X-ray diffraction experiments involve measuring the scatter of x-rays from atoms in a crystal. Since the atoms in a crystal are ordered in periodically repeating arrangements, the reflected x-rays form regular patterns that can be traced back to the arrangement of the atoms in the crystal, allowing the molecular structure to be determined.
“The dilemma of conventional x-ray protein crystallography, however, is that the x-ray intensities required for a precise structure determination also cause severe radiation damage to the protein molecules,” explains Ago.

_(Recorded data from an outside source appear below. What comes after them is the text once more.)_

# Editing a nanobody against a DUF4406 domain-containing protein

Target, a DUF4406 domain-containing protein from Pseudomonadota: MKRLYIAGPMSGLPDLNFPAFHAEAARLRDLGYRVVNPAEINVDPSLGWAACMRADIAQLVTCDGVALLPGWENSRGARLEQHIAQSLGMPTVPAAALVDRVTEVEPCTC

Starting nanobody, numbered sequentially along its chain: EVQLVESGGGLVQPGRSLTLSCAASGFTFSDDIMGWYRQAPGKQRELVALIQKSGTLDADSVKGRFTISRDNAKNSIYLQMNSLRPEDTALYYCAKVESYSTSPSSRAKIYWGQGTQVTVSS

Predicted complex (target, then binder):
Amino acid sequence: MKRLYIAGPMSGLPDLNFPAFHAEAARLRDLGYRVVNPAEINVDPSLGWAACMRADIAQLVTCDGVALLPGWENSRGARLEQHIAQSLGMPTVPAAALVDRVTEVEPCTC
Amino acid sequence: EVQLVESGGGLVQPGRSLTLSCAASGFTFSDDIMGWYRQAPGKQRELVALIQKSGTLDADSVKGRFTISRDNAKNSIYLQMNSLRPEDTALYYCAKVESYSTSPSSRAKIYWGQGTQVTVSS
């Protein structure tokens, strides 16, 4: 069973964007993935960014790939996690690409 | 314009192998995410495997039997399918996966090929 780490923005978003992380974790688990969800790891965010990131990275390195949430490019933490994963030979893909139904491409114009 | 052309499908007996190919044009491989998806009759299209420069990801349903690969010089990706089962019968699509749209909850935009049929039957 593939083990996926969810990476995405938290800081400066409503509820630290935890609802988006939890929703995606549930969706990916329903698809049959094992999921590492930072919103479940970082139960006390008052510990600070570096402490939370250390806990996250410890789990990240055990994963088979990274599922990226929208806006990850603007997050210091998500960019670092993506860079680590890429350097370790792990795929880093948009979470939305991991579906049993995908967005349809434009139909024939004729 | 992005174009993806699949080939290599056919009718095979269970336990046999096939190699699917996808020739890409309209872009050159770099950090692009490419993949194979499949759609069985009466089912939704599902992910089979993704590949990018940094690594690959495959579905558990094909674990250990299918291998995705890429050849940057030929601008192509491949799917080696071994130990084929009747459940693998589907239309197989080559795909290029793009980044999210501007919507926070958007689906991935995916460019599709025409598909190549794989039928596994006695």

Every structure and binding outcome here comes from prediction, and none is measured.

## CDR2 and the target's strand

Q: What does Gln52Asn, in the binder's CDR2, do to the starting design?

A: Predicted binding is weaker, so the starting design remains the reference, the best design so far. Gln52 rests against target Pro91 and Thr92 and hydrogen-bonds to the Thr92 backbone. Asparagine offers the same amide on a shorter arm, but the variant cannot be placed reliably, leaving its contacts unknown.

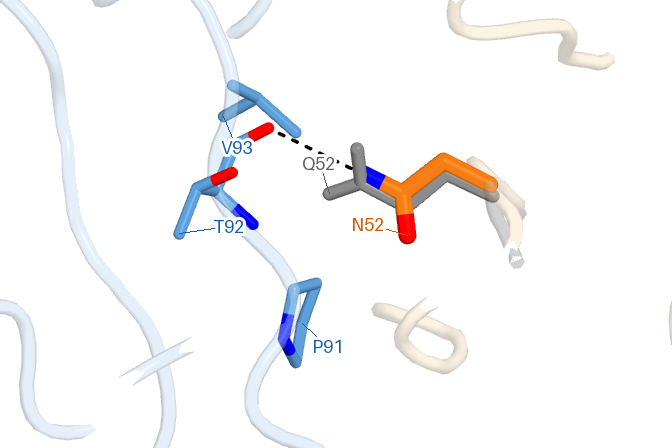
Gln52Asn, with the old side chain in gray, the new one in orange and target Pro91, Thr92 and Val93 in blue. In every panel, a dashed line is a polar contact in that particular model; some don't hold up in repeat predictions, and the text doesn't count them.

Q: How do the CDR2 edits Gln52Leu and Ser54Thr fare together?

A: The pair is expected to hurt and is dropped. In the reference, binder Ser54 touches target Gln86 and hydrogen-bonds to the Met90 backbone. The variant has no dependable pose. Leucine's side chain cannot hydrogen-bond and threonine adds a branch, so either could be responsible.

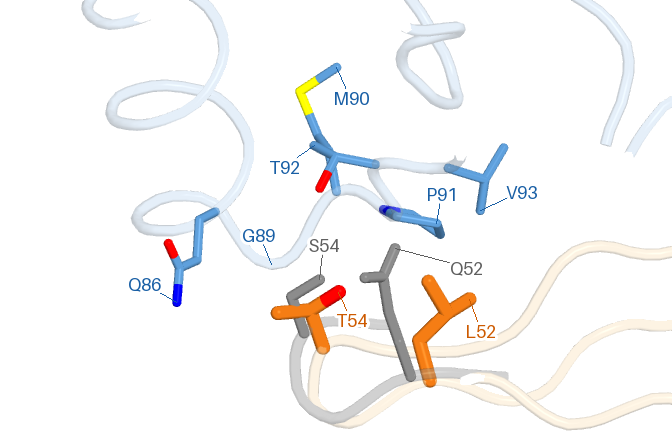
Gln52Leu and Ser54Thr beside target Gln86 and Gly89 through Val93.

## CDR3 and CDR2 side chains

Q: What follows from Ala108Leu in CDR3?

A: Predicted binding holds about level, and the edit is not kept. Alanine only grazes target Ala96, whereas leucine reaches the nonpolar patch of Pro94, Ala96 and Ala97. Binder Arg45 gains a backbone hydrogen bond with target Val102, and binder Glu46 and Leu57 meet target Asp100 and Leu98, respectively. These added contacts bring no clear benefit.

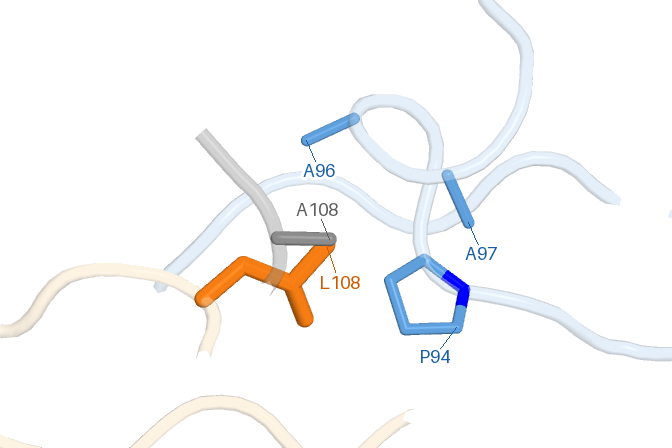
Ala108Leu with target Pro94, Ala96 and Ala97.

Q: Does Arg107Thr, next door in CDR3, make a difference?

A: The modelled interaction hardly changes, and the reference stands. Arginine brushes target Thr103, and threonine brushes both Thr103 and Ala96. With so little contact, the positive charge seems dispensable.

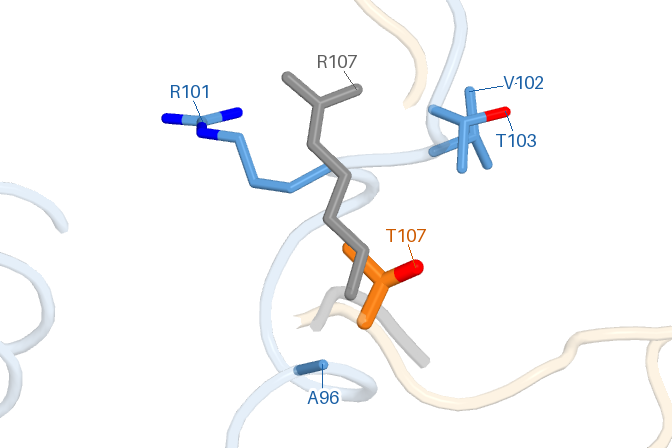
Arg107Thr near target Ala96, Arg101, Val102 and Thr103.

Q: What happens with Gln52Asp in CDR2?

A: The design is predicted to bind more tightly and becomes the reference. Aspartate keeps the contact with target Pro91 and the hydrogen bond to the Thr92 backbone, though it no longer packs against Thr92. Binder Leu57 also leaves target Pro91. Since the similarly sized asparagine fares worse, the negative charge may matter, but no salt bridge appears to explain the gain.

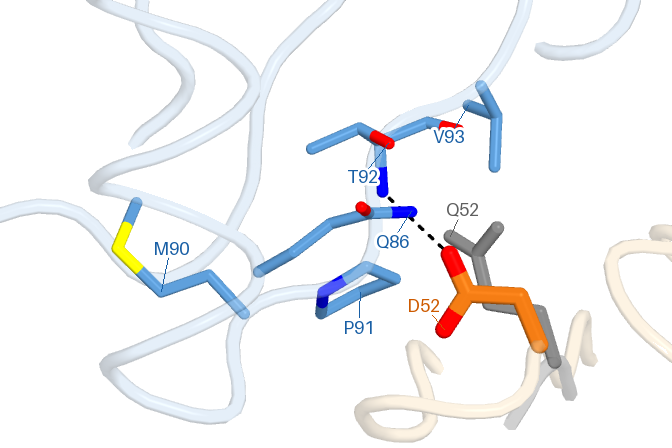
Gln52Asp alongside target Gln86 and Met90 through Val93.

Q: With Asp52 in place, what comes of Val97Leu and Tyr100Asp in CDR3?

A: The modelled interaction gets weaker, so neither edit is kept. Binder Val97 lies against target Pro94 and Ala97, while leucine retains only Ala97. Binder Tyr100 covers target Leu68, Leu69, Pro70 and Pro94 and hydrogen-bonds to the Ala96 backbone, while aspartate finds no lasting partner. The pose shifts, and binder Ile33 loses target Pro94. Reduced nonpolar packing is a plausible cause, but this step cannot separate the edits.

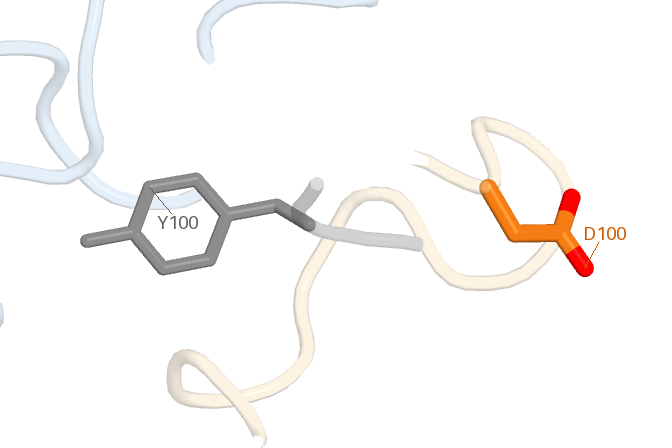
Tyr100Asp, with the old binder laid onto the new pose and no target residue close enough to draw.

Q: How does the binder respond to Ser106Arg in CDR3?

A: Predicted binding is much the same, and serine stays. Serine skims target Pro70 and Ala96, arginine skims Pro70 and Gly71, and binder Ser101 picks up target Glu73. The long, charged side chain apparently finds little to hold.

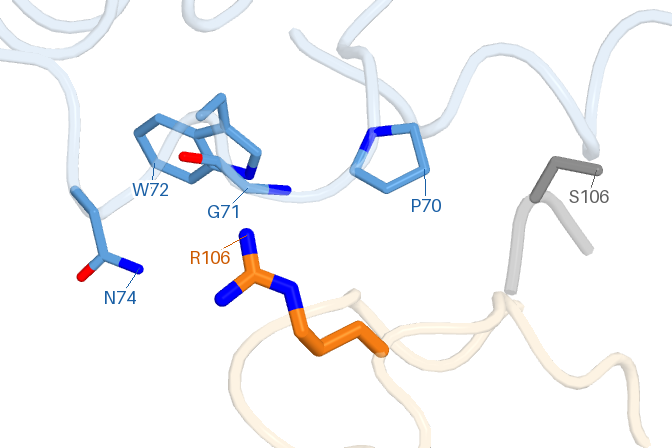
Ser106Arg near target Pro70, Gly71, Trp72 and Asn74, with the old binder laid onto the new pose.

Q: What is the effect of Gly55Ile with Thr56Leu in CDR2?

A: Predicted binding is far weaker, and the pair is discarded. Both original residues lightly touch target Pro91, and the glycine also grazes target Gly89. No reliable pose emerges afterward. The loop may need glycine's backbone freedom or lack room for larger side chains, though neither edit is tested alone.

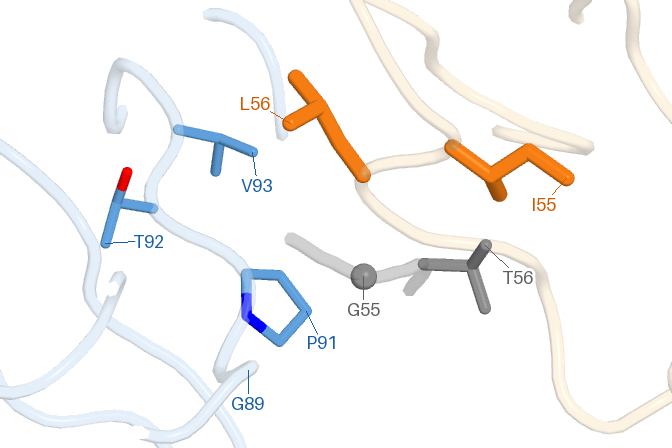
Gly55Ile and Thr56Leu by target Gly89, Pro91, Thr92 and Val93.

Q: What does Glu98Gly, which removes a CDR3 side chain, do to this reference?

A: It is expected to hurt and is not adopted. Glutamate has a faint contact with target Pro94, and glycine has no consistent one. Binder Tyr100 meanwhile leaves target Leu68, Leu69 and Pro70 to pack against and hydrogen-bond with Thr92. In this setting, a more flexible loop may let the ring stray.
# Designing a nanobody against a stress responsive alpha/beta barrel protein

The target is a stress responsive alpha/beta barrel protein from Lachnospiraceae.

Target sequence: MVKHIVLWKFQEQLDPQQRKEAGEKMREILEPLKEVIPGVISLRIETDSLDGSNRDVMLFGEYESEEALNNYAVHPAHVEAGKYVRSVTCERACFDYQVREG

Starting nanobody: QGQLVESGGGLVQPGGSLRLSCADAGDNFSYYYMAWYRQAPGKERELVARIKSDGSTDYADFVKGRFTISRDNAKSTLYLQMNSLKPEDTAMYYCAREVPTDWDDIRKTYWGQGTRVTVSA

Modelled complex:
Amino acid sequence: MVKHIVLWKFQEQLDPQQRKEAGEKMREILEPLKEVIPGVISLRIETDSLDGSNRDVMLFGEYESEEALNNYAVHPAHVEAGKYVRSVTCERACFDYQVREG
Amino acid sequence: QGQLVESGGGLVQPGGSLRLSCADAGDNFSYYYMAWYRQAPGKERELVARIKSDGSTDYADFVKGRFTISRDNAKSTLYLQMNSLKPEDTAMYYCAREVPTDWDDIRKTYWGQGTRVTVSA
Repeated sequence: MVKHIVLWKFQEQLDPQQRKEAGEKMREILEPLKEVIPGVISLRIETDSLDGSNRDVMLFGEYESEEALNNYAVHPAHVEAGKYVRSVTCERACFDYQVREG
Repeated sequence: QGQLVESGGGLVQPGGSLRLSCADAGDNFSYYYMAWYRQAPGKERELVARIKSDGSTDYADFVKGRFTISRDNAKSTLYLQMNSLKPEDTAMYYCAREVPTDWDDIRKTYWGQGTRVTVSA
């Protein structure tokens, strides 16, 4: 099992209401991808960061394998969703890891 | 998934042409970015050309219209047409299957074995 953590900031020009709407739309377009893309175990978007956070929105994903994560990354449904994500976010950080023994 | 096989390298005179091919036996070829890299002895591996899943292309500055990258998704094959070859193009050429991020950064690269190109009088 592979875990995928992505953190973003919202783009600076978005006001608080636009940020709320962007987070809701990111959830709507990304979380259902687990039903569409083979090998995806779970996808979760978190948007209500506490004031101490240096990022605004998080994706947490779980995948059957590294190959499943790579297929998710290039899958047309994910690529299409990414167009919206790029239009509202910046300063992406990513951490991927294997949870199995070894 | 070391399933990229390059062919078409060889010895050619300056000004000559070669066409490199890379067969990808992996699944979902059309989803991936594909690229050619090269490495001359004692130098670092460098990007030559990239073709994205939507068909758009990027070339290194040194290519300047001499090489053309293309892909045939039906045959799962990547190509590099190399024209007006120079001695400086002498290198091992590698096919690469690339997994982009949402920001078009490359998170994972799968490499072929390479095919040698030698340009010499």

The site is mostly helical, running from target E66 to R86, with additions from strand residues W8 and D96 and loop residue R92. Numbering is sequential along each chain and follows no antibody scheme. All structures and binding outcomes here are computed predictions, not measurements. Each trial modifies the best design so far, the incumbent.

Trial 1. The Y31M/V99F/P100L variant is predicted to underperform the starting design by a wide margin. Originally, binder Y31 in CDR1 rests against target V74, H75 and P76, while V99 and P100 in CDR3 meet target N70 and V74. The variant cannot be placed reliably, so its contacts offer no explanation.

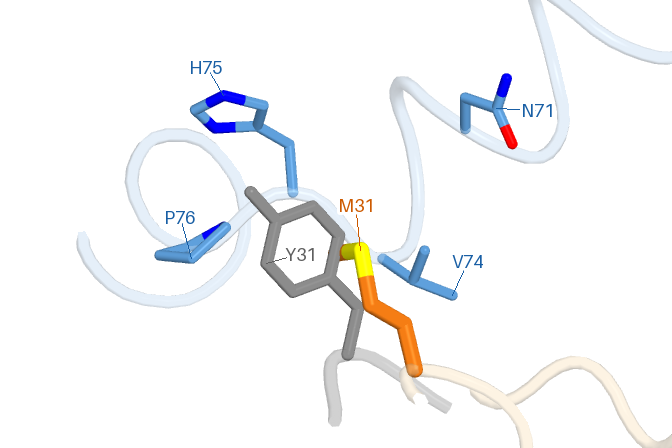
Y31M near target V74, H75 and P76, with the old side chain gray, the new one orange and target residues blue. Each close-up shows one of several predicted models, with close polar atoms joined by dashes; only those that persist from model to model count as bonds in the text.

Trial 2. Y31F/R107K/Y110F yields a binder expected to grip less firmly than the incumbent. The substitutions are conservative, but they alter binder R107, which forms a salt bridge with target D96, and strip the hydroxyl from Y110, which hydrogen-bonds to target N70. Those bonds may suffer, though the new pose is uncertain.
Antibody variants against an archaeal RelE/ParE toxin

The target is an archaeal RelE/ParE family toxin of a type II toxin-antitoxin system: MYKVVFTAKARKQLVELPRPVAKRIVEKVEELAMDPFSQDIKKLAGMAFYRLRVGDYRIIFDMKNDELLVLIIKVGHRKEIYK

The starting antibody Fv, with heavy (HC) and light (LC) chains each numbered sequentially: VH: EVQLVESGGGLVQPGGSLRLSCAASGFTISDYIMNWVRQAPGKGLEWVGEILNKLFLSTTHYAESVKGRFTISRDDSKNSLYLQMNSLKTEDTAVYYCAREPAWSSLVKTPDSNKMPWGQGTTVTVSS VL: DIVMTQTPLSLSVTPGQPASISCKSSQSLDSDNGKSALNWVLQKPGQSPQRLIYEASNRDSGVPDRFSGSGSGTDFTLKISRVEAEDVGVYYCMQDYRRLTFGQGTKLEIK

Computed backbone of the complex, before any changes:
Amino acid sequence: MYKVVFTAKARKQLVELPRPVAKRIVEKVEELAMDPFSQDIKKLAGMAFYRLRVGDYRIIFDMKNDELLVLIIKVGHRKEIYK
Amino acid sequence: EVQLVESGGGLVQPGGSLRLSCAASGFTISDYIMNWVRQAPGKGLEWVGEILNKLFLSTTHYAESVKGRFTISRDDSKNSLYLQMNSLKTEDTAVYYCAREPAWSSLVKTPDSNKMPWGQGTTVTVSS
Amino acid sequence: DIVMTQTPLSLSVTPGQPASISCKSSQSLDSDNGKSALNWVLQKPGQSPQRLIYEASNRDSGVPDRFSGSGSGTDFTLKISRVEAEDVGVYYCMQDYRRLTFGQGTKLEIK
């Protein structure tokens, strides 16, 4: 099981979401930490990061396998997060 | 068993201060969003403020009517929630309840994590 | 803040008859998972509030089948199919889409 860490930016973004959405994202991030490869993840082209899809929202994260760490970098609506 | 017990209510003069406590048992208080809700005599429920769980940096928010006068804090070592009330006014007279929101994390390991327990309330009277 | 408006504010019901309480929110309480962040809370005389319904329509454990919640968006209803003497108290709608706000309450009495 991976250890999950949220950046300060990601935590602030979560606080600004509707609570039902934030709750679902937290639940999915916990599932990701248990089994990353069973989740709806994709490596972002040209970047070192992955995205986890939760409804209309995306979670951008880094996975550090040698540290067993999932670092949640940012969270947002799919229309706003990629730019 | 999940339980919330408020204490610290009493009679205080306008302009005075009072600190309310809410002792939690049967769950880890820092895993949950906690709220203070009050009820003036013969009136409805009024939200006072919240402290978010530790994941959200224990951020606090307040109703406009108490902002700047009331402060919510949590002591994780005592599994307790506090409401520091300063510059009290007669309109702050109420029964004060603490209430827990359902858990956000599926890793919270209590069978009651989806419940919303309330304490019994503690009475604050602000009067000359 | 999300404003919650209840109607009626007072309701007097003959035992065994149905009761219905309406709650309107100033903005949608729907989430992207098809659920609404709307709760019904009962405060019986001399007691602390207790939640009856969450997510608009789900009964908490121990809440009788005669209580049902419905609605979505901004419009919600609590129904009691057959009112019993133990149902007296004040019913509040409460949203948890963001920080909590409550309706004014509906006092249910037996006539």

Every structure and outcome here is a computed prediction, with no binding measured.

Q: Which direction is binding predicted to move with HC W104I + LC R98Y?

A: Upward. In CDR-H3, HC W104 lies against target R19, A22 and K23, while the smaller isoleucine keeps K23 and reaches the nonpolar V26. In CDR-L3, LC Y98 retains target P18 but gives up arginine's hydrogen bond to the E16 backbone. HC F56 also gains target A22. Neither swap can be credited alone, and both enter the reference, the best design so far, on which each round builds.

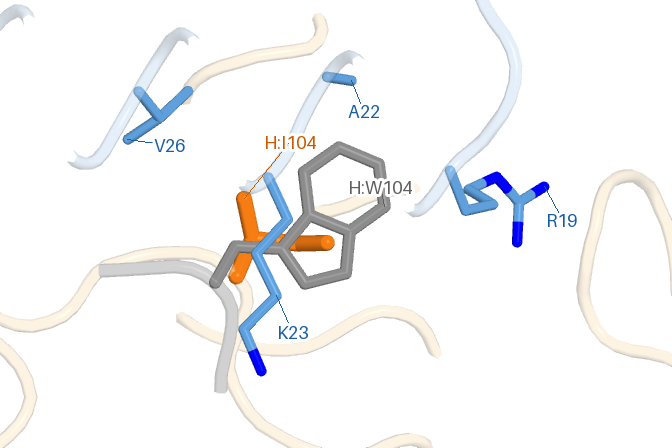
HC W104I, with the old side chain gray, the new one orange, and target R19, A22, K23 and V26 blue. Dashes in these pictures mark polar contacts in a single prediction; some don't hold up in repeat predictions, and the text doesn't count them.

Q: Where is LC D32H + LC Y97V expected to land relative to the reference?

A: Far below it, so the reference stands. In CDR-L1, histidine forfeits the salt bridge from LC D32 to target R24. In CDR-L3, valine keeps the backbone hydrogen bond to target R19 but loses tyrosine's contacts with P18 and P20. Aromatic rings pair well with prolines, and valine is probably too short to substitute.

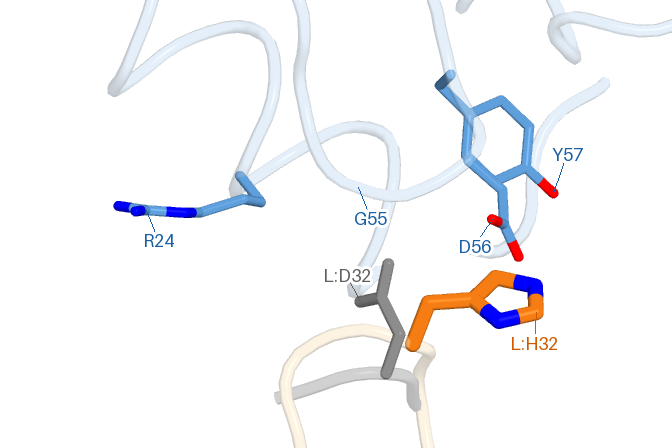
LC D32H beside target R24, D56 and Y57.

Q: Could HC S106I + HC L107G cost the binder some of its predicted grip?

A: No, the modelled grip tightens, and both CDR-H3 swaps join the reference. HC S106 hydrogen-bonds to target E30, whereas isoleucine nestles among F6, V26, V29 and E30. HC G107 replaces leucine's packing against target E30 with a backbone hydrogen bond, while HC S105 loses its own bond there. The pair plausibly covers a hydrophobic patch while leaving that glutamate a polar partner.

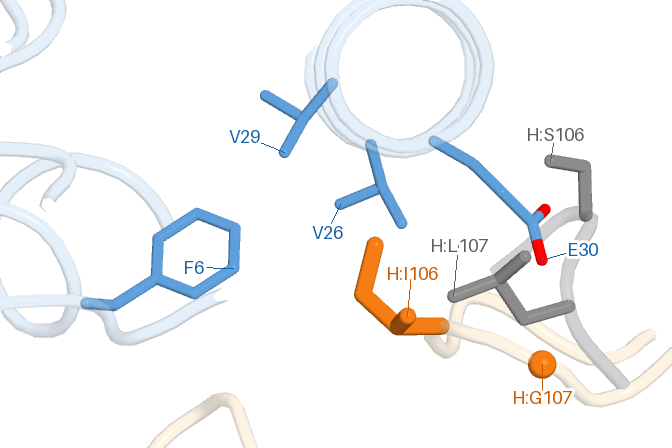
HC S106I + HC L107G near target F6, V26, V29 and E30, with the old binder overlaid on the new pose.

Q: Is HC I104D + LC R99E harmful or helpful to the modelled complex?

The XFEL at the SPring-8 facility offers a solution. The ultra-intense, femtosecond x-ray pulses generated by the XFEL are so short that they do not interact with proteins long enough to cause structural changes. Although the individual interactions are weak, if the crystals are thick enough, the pulses have sufficient cumulative interaction to give clear x-ray diffraction patterns and resolve the details of even highly complex molecules.
To avoid damage from successive pulses hitting the same spot in the crystal, the x-ray spot size is made very small and successive measurements are taken at different locations in the crystal. Averaging the x-ray patterns obtained from various locations then allows the optimized crystal structure to be determined.
As an example, the researchers successfully studied the oxygen reaction center in the bovine enzyme cytochrome c oxidase, which is particularly susceptible to radiation damage and had therefore defied previous attempts at precise structural characterization.
In future, this method could be employed for the study of a number of important molecules, particularly in biology, says Ago. “Our system is very useful for studying the catalytic function of enzymes and proteins. Famous examples include the proteins involved in photosynthesis, and we would like to study the exact mechanism behind their amazingly efficient light-harvesting ability.”